==== SUPPLIED DATA

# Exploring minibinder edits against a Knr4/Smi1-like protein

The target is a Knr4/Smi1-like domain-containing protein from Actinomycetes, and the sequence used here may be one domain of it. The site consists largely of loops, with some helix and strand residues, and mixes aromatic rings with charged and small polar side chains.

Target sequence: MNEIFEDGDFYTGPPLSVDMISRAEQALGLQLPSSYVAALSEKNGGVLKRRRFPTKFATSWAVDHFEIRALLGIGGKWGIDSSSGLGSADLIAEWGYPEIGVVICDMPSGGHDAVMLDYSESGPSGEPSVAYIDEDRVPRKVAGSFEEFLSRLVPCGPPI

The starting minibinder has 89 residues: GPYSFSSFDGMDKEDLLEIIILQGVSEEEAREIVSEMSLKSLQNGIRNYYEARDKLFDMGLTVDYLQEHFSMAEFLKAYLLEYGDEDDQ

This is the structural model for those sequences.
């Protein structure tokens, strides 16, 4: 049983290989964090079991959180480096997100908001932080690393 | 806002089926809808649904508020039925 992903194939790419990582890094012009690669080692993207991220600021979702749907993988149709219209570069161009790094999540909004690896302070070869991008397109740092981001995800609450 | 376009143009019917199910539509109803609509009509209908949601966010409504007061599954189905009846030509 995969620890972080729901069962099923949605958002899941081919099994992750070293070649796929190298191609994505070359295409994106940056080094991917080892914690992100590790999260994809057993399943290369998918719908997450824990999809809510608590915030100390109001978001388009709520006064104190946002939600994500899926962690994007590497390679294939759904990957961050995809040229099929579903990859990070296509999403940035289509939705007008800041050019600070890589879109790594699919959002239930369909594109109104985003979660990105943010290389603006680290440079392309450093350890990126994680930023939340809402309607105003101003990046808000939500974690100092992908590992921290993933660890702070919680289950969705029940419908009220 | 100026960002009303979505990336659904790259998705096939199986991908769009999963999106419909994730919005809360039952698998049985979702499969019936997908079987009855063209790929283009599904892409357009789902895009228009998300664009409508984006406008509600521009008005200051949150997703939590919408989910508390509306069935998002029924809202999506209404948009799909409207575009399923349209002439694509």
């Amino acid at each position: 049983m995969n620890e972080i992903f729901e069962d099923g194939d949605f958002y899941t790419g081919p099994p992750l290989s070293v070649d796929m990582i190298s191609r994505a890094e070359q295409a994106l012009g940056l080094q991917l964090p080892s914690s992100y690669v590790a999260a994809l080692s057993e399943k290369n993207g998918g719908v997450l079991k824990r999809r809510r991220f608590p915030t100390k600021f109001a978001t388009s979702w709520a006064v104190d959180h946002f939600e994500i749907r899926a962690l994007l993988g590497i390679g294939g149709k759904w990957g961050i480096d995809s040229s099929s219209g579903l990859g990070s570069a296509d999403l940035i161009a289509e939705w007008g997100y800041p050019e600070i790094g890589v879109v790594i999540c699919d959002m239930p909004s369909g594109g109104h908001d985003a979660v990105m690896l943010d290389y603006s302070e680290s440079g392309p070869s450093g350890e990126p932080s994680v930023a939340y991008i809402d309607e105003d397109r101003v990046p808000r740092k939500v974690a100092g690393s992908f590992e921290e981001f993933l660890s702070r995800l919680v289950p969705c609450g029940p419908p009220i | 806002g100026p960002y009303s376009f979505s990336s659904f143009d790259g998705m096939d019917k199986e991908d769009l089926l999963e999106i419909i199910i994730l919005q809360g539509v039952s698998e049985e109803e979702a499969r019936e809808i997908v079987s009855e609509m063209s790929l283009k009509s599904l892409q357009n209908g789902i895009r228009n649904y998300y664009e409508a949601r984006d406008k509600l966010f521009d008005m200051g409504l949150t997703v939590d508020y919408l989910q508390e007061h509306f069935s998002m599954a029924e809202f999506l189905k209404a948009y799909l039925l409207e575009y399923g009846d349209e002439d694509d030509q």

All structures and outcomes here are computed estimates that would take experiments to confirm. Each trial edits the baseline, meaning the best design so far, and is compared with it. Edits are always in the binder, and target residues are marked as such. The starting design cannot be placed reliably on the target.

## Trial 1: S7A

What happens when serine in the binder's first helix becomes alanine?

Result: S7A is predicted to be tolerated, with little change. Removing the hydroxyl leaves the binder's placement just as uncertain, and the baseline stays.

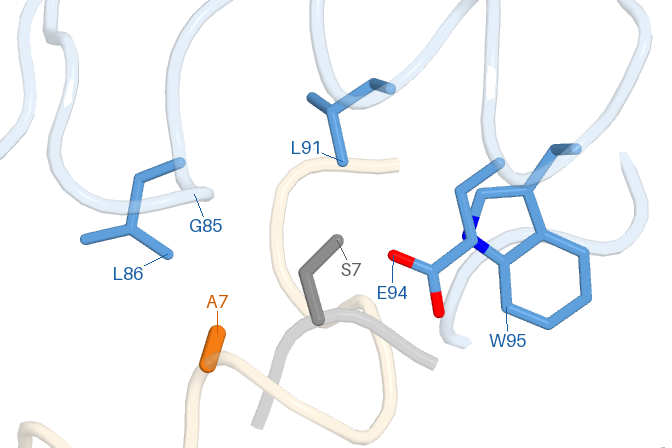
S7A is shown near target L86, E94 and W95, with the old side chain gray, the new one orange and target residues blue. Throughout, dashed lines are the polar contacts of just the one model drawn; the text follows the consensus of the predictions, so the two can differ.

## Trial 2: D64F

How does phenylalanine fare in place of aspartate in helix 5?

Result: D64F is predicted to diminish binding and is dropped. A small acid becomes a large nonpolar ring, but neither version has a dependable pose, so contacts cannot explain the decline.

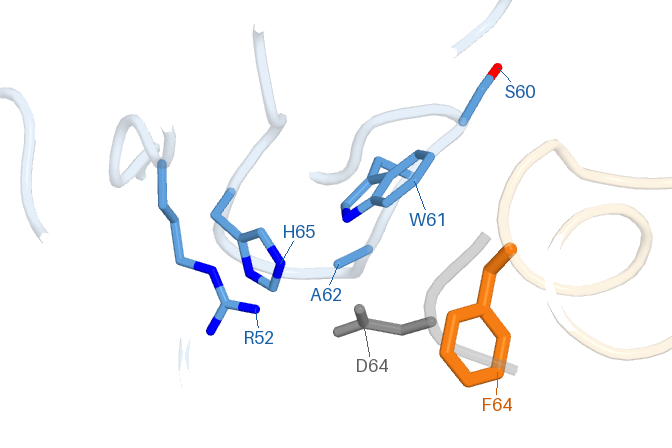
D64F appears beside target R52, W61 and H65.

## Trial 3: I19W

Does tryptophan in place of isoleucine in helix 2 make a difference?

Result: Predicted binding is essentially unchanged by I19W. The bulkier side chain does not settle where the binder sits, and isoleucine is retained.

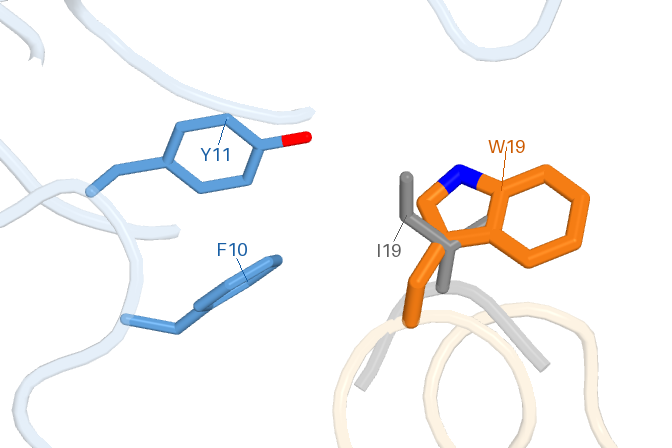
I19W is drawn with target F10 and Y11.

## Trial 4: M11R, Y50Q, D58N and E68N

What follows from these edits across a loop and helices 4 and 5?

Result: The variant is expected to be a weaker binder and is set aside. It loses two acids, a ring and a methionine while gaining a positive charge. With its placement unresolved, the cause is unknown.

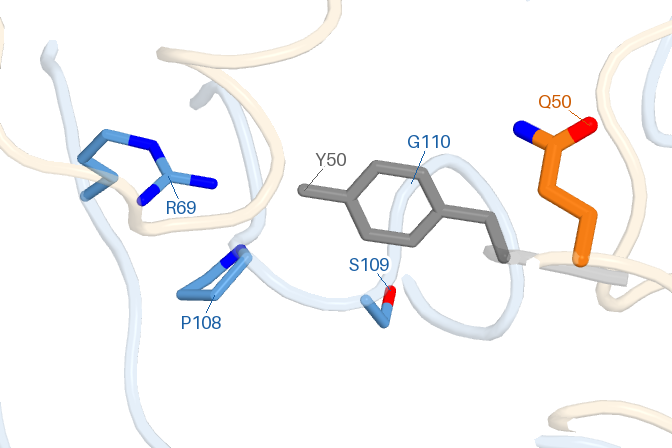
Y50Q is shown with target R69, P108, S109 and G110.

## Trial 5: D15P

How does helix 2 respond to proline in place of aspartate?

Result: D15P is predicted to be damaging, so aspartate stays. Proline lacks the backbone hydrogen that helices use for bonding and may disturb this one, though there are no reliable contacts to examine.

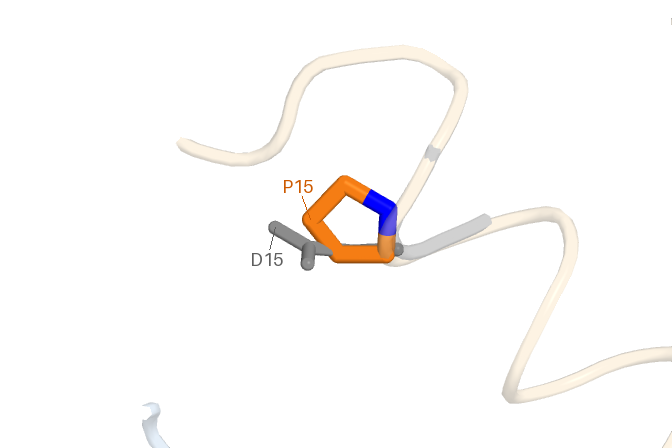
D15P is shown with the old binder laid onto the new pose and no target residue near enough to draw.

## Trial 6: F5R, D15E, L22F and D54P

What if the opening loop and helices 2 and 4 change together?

========

◆ ABOUT THIS EXERCISE:
With the line that contains "D15P is shown" as the start, output every line through the end of the entries exactly. Add no other lines.

◆ OUTPUT FOR THIS TASK:
D15P is shown with the old binder laid onto the new pose and no target residue near enough to draw.

## Trial 6: F5R, D15E, L22F and D54P

What if the opening loop and helices 2 and 4 change together?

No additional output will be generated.